One challenge for the military: While its leaders have categorically
refused to take part in a revolutionary government, in part because it is
plainly unconstitutional, they will have no choice if President Duterte, helped
by his enablers in the Supreme Court, declares nationwide martial law: They
will follow any orders with the semblance of constitutionality.

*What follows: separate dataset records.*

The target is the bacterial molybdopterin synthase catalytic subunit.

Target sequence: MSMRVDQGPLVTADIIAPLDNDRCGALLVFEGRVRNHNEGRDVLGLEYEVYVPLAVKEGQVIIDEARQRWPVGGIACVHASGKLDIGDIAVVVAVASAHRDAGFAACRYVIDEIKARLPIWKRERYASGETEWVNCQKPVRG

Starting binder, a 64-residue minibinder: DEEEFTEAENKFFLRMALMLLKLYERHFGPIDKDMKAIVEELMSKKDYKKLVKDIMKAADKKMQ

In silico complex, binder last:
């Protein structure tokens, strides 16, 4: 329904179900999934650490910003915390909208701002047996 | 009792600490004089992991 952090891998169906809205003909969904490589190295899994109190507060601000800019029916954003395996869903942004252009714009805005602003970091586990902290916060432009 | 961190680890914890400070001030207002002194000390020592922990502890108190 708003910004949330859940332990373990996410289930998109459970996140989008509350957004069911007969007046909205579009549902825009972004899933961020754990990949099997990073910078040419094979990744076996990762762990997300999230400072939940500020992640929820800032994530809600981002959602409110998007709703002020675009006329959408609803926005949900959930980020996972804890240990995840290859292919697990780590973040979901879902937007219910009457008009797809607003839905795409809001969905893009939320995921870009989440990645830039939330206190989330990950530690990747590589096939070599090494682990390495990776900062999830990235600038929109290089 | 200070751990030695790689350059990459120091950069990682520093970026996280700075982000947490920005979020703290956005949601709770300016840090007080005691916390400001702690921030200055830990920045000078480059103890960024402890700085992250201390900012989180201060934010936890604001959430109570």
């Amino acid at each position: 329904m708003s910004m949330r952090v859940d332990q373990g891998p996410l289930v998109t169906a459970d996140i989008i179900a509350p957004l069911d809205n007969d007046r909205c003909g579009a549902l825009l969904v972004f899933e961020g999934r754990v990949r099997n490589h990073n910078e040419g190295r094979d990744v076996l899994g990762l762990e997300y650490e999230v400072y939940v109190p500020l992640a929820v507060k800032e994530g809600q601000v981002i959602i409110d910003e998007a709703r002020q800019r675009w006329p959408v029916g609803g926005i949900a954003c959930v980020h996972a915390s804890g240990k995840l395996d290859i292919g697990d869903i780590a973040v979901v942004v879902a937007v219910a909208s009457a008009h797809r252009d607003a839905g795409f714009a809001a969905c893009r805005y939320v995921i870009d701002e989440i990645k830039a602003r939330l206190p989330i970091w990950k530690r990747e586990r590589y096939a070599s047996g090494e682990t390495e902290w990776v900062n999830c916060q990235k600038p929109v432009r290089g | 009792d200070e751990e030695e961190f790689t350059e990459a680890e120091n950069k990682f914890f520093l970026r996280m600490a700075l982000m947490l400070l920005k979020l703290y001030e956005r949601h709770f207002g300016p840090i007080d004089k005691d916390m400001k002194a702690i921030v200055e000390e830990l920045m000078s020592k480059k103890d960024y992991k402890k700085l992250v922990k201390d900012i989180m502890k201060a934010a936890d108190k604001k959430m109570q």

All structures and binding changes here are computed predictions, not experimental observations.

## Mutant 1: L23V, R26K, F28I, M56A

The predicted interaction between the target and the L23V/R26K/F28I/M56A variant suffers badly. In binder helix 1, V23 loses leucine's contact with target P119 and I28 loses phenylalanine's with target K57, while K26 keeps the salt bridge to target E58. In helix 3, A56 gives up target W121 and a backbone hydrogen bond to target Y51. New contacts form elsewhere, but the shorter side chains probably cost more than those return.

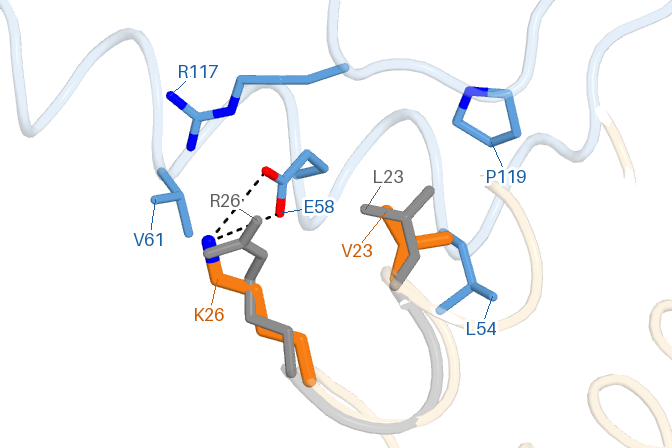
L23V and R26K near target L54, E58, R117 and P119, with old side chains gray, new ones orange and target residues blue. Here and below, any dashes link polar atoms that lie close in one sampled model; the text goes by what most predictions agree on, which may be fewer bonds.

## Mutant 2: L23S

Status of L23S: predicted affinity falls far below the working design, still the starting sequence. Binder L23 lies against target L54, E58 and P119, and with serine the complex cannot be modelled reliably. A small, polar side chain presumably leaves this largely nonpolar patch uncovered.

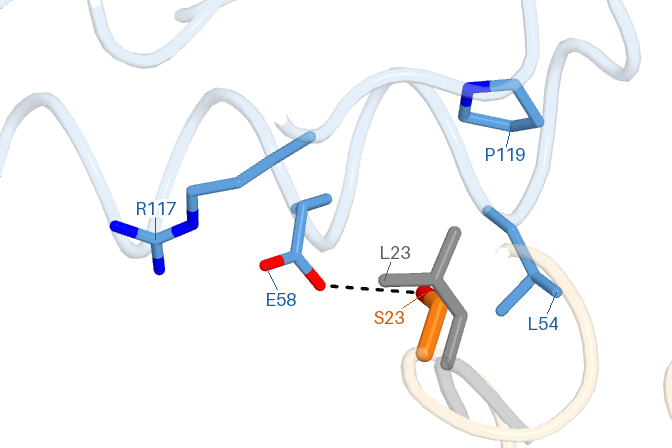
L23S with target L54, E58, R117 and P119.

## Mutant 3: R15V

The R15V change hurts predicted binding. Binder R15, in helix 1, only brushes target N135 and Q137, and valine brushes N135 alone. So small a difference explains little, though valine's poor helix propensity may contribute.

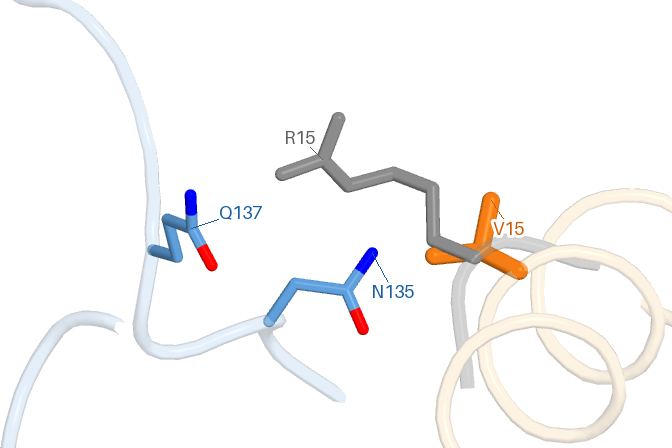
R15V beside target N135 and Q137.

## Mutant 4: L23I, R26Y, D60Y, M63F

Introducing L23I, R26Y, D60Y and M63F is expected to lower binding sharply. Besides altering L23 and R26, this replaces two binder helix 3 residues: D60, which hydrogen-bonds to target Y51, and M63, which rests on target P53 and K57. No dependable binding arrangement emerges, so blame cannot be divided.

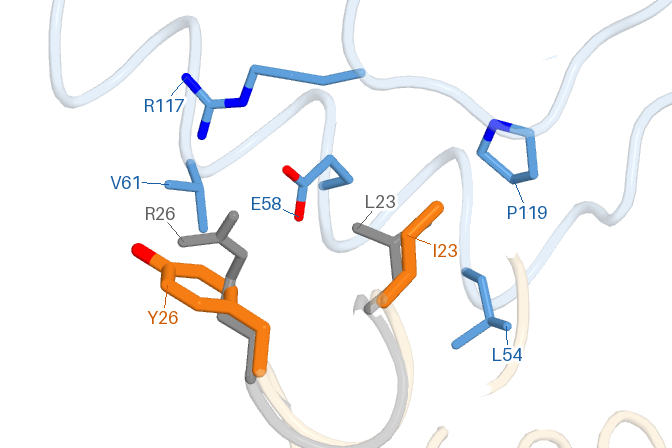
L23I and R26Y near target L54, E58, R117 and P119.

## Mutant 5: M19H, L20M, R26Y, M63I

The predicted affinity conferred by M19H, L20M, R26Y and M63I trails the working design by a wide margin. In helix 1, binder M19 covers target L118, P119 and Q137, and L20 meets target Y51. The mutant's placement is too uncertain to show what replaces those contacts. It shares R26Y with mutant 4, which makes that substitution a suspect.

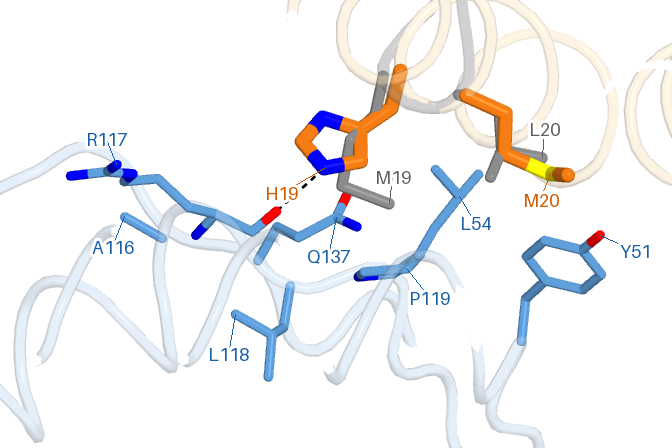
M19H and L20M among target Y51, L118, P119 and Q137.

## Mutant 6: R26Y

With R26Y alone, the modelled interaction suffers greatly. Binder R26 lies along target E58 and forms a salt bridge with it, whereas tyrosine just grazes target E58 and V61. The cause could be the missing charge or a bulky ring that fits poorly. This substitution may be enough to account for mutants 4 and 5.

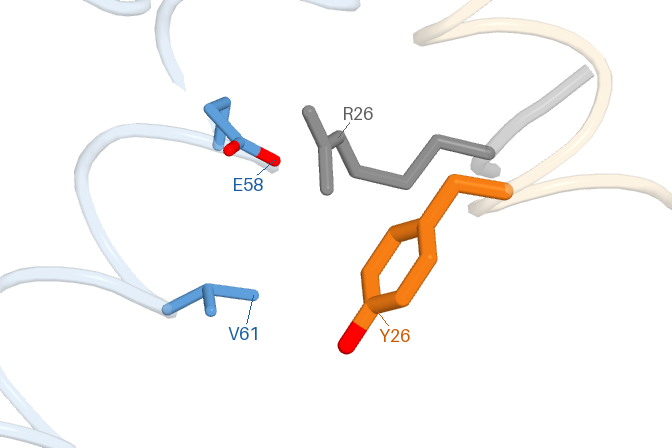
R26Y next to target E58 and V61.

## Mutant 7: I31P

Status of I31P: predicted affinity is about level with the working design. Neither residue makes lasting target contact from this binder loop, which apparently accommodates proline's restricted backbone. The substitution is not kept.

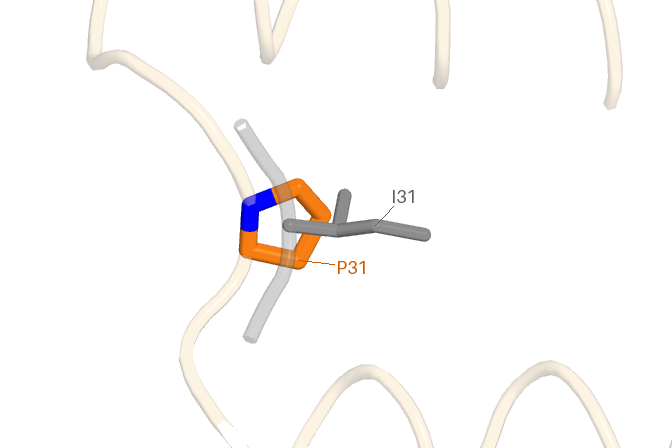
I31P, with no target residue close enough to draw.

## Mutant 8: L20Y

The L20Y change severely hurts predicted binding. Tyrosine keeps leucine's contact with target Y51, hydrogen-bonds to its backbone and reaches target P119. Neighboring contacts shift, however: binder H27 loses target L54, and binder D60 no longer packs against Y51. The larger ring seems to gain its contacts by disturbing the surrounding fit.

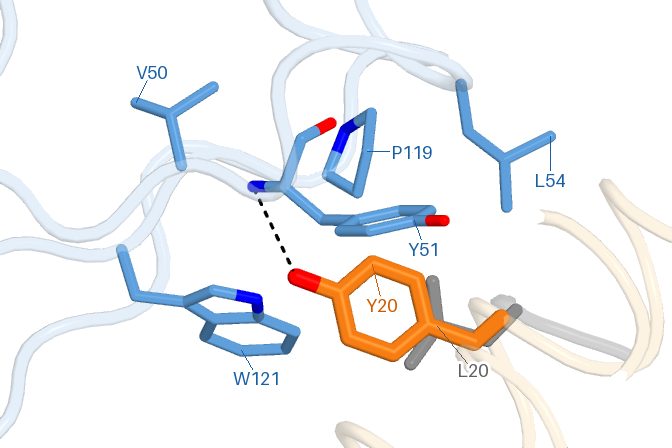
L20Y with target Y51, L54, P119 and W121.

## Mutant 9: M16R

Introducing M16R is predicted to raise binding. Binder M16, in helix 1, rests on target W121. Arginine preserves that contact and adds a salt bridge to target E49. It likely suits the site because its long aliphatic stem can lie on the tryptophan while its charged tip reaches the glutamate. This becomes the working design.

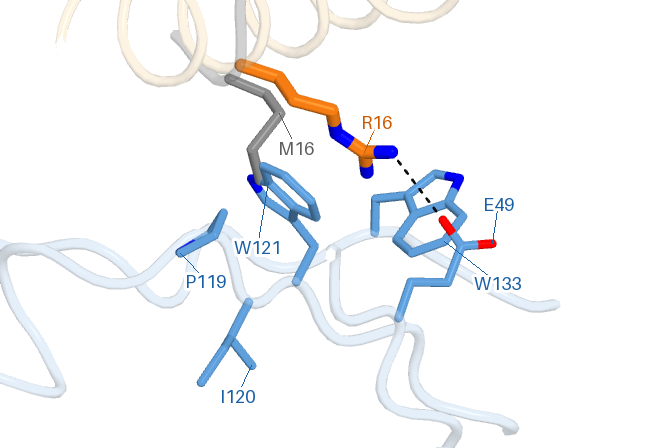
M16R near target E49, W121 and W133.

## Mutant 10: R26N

Another institution that has not pushed back but may be said to have
held fast is the Catholic Church. Its collective approach to the Duterte
administration’s signature antidrugs campaign can be described as calibrated:
It has raised the alarm over extrajudicial killings, but it has not denied the
rationale behind the campaign. In fact, it has stepped up its drug
rehabilitation efforts.
Individual bishops have criticized the campaign and the killings that
follow in its wake; the bishops as a whole have condemned the new culture of
“fake news” and other forms of disinformation as immoral and irrational—but the
Catholic Bishops’ Conference of the Philippines has not confronted the
President directly for the violence against mostly poor Filipinos that the
state inspires, instigates, or implements.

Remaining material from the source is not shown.